→ PROBLEM REQUIREMENTS
With the pictures left aside, write out the entries that follow exactly.

→ Stored entries
--

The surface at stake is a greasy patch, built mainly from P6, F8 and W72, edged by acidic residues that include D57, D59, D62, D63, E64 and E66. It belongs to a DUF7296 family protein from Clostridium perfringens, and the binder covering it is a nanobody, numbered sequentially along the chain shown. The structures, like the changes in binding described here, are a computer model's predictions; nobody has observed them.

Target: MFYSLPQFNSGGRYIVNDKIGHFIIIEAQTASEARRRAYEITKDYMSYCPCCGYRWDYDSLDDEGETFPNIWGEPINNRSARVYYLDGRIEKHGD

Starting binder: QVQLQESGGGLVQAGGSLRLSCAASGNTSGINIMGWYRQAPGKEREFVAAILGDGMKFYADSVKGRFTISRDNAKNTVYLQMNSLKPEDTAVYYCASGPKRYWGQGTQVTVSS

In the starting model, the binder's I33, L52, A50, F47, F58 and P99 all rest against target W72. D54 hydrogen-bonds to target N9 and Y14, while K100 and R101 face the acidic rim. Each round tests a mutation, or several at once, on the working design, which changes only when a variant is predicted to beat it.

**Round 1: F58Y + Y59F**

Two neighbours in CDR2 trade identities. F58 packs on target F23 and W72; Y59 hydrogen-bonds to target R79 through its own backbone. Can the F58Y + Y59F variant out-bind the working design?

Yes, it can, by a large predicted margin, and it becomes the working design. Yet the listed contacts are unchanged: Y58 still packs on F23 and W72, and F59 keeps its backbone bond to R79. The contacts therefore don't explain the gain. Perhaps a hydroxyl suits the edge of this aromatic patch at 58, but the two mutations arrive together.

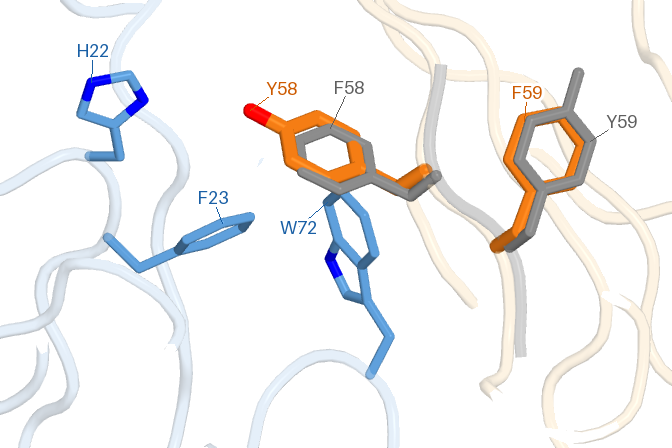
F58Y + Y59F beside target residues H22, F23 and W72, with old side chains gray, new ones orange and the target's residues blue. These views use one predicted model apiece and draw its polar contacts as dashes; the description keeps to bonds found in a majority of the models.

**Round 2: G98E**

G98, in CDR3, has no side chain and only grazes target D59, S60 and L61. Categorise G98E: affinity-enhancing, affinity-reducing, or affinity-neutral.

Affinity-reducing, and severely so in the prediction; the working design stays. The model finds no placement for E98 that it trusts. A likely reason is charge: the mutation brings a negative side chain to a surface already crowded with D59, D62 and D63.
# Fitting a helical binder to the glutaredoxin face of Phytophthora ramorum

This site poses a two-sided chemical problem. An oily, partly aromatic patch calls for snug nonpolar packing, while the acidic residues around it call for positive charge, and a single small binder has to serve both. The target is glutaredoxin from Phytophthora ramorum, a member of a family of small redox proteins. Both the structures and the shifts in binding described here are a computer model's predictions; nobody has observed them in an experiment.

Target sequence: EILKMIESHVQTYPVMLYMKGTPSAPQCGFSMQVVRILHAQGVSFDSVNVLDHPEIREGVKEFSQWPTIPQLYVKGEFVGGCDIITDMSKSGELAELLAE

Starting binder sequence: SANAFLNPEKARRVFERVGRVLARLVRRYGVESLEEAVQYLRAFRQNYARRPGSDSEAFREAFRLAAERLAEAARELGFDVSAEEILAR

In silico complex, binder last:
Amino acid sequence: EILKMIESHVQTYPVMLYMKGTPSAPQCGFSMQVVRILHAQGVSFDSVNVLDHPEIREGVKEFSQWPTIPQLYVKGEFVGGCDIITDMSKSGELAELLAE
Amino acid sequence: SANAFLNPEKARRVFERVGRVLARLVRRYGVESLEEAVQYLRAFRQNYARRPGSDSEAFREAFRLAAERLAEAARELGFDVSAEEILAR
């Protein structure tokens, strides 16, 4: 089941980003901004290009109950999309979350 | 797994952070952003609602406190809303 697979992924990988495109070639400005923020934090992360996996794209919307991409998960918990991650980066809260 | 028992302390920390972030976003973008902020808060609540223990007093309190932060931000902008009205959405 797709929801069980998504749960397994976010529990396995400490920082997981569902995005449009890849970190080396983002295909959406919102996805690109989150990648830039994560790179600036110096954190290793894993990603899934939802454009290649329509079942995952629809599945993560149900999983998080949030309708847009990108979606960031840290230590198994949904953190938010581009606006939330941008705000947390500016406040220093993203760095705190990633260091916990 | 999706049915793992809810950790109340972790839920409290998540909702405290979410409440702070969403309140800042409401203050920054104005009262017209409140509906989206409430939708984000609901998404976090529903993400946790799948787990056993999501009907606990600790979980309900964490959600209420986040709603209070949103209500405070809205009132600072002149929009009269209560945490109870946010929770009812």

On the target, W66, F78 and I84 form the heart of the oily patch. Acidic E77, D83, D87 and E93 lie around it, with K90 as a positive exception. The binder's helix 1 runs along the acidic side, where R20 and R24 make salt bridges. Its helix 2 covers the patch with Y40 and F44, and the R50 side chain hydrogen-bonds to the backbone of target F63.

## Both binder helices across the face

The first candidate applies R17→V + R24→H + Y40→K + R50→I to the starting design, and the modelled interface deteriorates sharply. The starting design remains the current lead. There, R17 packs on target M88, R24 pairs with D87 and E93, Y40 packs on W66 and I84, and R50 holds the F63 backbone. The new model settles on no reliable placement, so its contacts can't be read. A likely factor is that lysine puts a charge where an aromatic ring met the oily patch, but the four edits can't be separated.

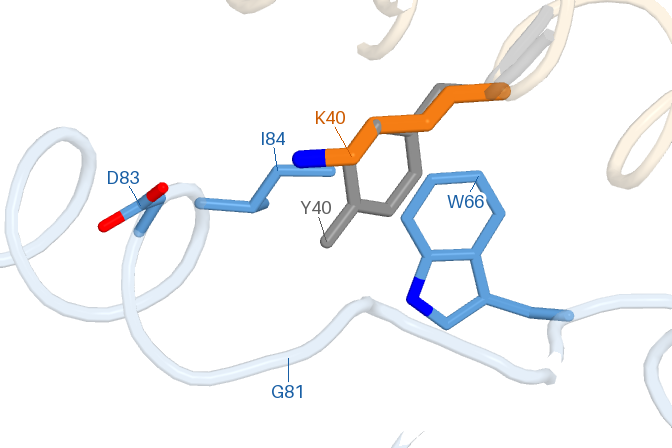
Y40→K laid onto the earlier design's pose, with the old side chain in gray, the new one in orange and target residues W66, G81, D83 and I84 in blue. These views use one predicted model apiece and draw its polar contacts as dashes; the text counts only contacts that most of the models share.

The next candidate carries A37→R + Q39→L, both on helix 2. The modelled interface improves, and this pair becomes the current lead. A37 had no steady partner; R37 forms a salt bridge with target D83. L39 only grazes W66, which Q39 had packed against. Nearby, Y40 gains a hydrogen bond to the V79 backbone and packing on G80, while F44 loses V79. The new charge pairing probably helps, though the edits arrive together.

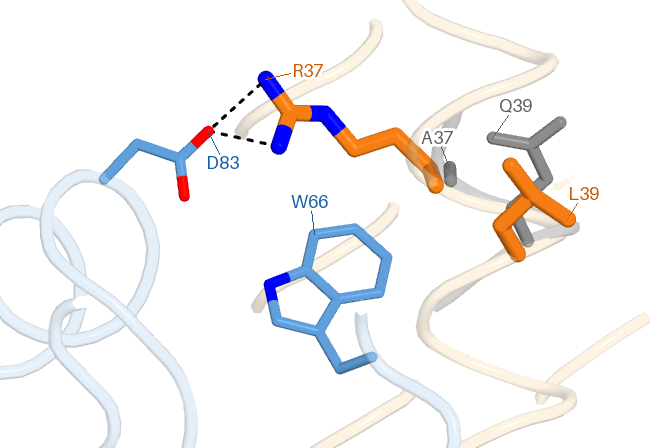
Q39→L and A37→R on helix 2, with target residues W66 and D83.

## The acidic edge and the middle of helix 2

--

→ SOLUTION
The surface at stake is a greasy patch, built mainly from P6, F8 and W72, edged by acidic residues that include D57, D59, D62, D63, E64 and E66. It belongs to a DUF7296 family protein from Clostridium perfringens, and the binder covering it is a nanobody, numbered sequentially along the chain shown. The structures, like the changes in binding described here, are a computer model's predictions; nobody has observed them.

Target: MFYSLPQFNSGGRYIVNDKIGHFIIIEAQTASEARRRAYEITKDYMSYCPCCGYRWDYDSLDDEGETFPNIWGEPINNRSARVYYLDGRIEKHGD

Starting binder: QVQLQESGGGLVQAGGSLRLSCAASGNTSGINIMGWYRQAPGKEREFVAAILGDGMKFYADSVKGRFTISRDNAKNTVYLQMNSLKPEDTAVYYCASGPKRYWGQGTQVTVSS

In the starting model, the binder's I33, L52, A50, F47, F58 and P99 all rest against target W72. D54 hydrogen-bonds to target N9 and Y14, while K100 and R101 face the acidic rim. Each round tests a mutation, or several at once, on the working design, which changes only when a variant is predicted to beat it.

**Round 1: F58Y + Y59F**

Two neighbours in CDR2 trade identities. F58 packs on target F23 and W72; Y59 hydrogen-bonds to target R79 through its own backbone. Can the F58Y + Y59F variant out-bind the working design?

Yes, it can, by a large predicted margin, and it becomes the working design. Yet the listed contacts are unchanged: Y58 still packs on F23 and W72, and F59 keeps its backbone bond to R79. The contacts therefore don't explain the gain. Perhaps a hydroxyl suits the edge of this aromatic patch at 58, but the two mutations arrive together.

F58Y + Y59F beside target residues H22, F23 and W72, with old side chains gray, new ones orange and the target's residues blue. These views use one predicted model apiece and draw its polar contacts as dashes; the description keeps to bonds found in a majority of the models.

**Round 2: G98E**

G98, in CDR3, has no side chain and only grazes target D59, S60 and L61. Categorise G98E: affinity-enhancing, affinity-reducing, or affinity-neutral.

Affinity-reducing, and severely so in the prediction; the working design stays. The model finds no placement for E98 that it trusts. A likely reason is charge: the mutation brings a negative side chain to a surface already crowded with D59, D62 and D63.
# Fitting a helical binder to the glutaredoxin face of Phytophthora ramorum

This site poses a two-sided chemical problem. An oily, partly aromatic patch calls for snug nonpolar packing, while the acidic residues around it call for positive charge, and a single small binder has to serve both. The target is glutaredoxin from Phytophthora ramorum, a member of a family of small redox proteins. Both the structures and the shifts in binding described here are a computer model's predictions; nobody has observed them in an experiment.

Target sequence: EILKMIESHVQTYPVMLYMKGTPSAPQCGFSMQVVRILHAQGVSFDSVNVLDHPEIREGVKEFSQWPTIPQLYVKGEFVGGCDIITDMSKSGELAELLAE

Starting binder sequence: SANAFLNPEKARRVFERVGRVLARLVRRYGVESLEEAVQYLRAFRQNYARRPGSDSEAFREAFRLAAERLAEAARELGFDVSAEEILAR

In silico complex, binder last:
Amino acid sequence: EILKMIESHVQTYPVMLYMKGTPSAPQCGFSMQVVRILHAQGVSFDSVNVLDHPEIREGVKEFSQWPTIPQLYVKGEFVGGCDIITDMSKSGELAELLAE
Amino acid sequence: SANAFLNPEKARRVFERVGRVLARLVRRYGVESLEEAVQYLRAFRQNYARRPGSDSEAFREAFRLAAERLAEAARELGFDVSAEEILAR
């Protein structure tokens, strides 16, 4: 089941980003901004290009109950999309979350 | 797994952070952003609602406190809303 697979992924990988495109070639400005923020934090992360996996794209919307991409998960918990991650980066809260 | 028992302390920390972030976003973008902020808060609540223990007093309190932060931000902008009205959405 797709929801069980998504749960397994976010529990396995400490920082997981569902995005449009890849970190080396983002295909959406919102996805690109989150990648830039994560790179600036110096954190290793894993990603899934939802454009290649329509079942995952629809599945993560149900999983998080949030309708847009990108979606960031840290230590198994949904953190938010581009606006939330941008705000947390500016406040220093993203760095705190990633260091916990 | 999706049915793992809810950790109340972790839920409290998540909702405290979410409440702070969403309140800042409401203050920054104005009262017209409140509906989206409430939708984000609901998404976090529903993400946790799948787990056993999501009907606990600790979980309900964490959600209420986040709603209070949103209500405070809205009132600072002149929009009269209560945490109870946010929770009812």

On the target, W66, F78 and I84 form the heart of the oily patch. Acidic E77, D83, D87 and E93 lie around it, with K90 as a positive exception. The binder's helix 1 runs along the acidic side, where R20 and R24 make salt bridges. Its helix 2 covers the patch with Y40 and F44, and the R50 side chain hydrogen-bonds to the backbone of target F63.

## Both binder helices across the face

The first candidate applies R17→V + R24→H + Y40→K + R50→I to the starting design, and the modelled interface deteriorates sharply. The starting design remains the current lead. There, R17 packs on target M88, R24 pairs with D87 and E93, Y40 packs on W66 and I84, and R50 holds the F63 backbone. The new model settles on no reliable placement, so its contacts can't be read. A likely factor is that lysine puts a charge where an aromatic ring met the oily patch, but the four edits can't be separated.

Y40→K laid onto the earlier design's pose, with the old side chain in gray, the new one in orange and target residues W66, G81, D83 and I84 in blue. These views use one predicted model apiece and draw its polar contacts as dashes; the text counts only contacts that most of the models share.

The next candidate carries A37→R + Q39→L, both on helix 2. The modelled interface improves, and this pair becomes the current lead. A37 had no steady partner; R37 forms a salt bridge with target D83. L39 only grazes W66, which Q39 had packed against. Nearby, Y40 gains a hydrogen bond to the V79 backbone and packing on G80, while F44 loses V79. The new charge pairing probably helps, though the edits arrive together.

Q39→L and A37→R on helix 2, with target residues W66 and D83.

## The acidic edge and the middle of helix 2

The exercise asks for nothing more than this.